Coordinated by host Mexico, small groups of delegates, each led by two Ministers, worked overnight and well into Friday behind closed doors at their meeting site, a sprawling beachside resort hotel.
Negotiators had made progress on one key issue — financial support for developing nations to obtain clean-energy technology to cut their own greenhouse gas emissions, and to adapt to potentially damaging climate change — by shifting agricultural practices, for example, and building seawalls against the rise of warming seas.
In the “Copenhagen Accord” that emerged from last year’s climate summit in the Danish capital, richer nations promised $100 billion for such a Green Fund by 2020.
“There is a consensus that we set up a climate fund,” Bangladesh’s State Minister for Environment, Mohammed Hasan Mahmud, reported on Friday. Details of oversight, such as its governing board’s balance between rich- and poor-nation representatives, were left to post-Cancun negotiations.

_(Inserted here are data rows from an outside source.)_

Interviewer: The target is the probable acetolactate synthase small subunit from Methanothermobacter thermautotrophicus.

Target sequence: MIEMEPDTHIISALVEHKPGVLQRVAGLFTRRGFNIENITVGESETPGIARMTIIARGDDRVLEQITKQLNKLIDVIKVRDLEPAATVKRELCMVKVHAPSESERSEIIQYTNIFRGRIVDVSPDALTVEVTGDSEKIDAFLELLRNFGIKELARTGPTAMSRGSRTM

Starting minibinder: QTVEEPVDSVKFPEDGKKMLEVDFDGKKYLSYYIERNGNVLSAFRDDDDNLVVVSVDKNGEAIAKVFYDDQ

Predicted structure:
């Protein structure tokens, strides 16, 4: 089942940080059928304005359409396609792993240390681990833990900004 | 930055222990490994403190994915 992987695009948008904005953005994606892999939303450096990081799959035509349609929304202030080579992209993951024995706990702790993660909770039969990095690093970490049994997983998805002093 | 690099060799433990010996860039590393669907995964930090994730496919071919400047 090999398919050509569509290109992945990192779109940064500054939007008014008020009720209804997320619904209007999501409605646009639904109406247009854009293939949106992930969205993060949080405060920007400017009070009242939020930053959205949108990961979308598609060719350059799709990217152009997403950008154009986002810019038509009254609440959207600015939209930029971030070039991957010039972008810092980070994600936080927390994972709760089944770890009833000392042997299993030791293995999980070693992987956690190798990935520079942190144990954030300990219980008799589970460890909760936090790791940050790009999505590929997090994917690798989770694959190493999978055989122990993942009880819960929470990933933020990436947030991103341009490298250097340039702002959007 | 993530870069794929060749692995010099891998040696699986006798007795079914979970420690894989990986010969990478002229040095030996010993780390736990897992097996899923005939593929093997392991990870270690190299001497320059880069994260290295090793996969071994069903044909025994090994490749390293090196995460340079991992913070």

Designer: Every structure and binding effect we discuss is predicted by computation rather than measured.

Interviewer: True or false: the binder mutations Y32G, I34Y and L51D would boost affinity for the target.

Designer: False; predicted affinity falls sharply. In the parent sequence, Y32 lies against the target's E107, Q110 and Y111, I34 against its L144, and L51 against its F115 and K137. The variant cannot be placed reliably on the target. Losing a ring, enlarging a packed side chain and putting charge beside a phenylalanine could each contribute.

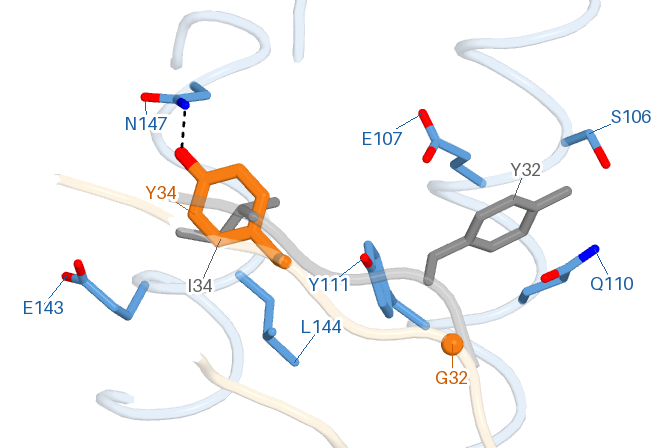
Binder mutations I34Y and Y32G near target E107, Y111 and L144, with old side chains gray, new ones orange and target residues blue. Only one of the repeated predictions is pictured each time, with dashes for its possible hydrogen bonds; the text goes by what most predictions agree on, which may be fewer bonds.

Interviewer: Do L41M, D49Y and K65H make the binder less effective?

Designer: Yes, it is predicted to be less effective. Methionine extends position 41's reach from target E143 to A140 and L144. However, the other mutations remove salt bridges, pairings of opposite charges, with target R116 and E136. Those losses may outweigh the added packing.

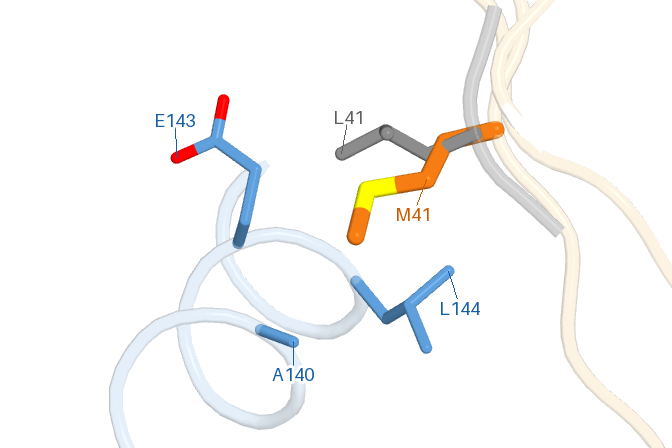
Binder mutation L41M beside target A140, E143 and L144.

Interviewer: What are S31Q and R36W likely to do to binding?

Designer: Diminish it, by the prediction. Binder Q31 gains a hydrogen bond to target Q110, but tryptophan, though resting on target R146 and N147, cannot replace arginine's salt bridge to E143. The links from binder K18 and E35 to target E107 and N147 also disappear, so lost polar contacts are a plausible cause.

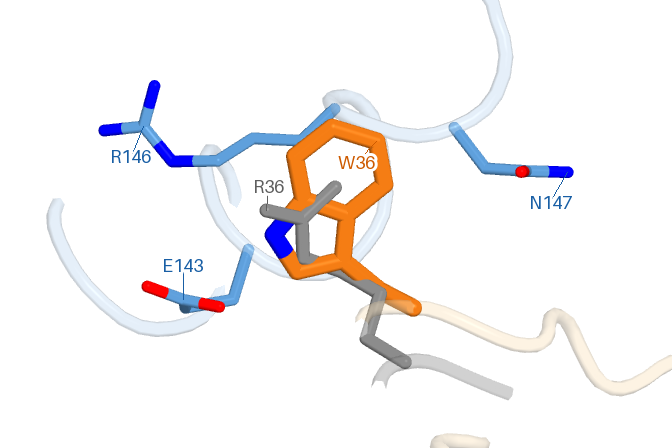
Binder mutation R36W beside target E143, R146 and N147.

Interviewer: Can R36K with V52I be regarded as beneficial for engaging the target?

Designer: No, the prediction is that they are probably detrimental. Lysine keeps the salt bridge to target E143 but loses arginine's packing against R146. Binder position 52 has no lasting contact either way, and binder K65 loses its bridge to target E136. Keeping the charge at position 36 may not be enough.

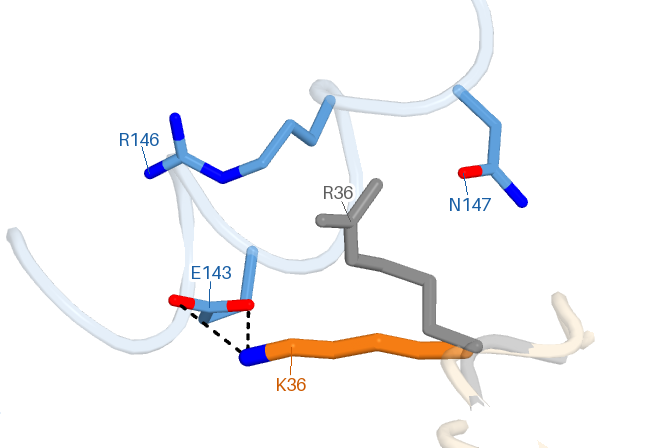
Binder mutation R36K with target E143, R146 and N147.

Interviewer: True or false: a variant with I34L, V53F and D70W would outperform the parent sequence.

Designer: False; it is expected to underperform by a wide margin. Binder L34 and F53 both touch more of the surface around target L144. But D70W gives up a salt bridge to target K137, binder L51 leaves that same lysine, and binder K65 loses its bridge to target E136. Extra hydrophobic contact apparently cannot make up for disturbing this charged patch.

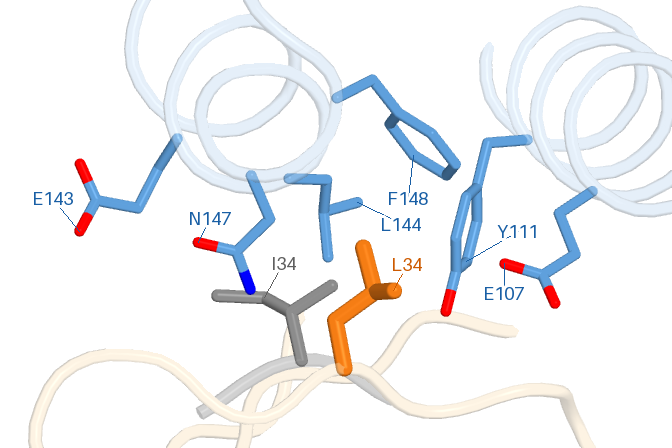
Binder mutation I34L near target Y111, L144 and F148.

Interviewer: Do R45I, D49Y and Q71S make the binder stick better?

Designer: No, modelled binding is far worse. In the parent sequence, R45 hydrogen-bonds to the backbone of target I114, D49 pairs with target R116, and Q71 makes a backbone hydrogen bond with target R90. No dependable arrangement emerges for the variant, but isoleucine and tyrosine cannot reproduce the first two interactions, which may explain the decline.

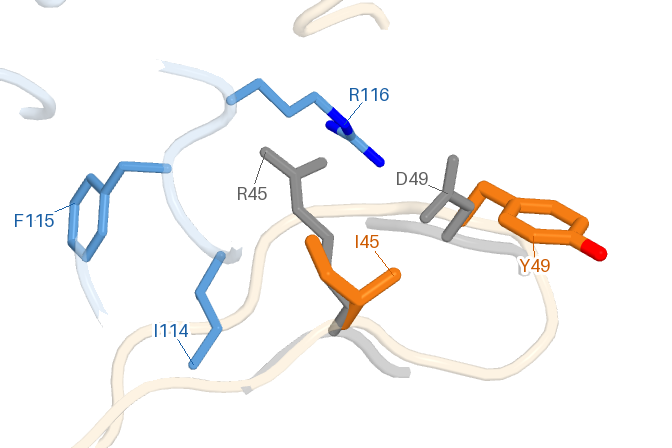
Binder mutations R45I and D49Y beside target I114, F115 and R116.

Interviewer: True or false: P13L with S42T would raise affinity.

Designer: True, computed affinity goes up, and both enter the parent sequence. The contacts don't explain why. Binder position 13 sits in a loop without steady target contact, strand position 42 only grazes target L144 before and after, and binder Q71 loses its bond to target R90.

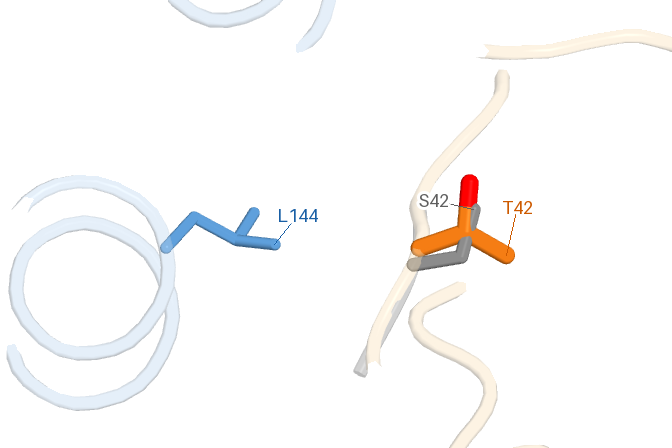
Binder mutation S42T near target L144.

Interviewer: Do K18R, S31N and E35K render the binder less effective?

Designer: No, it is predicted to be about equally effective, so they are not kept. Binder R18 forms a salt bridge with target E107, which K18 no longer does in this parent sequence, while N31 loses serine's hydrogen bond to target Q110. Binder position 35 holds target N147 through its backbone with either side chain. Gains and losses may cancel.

Mr. Mahmud lamented that once again a hoped-for overarching pact to slash global emissions was being deferred at least another year, to the 2011 conference in Durban, South Africa.
“I doubt if the Durban (conference) will deliver the desired level of results if the negotiations go the way we have been going through here,” he said.
Other issues facing intense last-minute negotiation at Cancun:
— Setting up a global structure to make it easier for developing nations to obtain patented technology for clean energy and climate adaptation.
— Pinning down more elements of a complex, controversial plan to compensate poorer nations for protecting their climate-friendly forests.
— Taking voluntary pledges of emissions controls made under the Copenhagen Accord by the U.S., China and other nations, and “anchoring” them in a Cancun document, giving them more formal U.N. status.
— Agreeing on methods for monitoring and verifying that developing nations are fulfilling those voluntary pledges.
In the 1992 U.N. climate treaty, the world’s nations promised to do their best to rein in carbon dioxide and other heat-trapping gases emitted by industry, transportation and agriculture. In the two decades since, the annual conferences’ only big advance came in 1997 in Kyoto, Japan, when parties agreed on modest mandatory reductions by richer nations.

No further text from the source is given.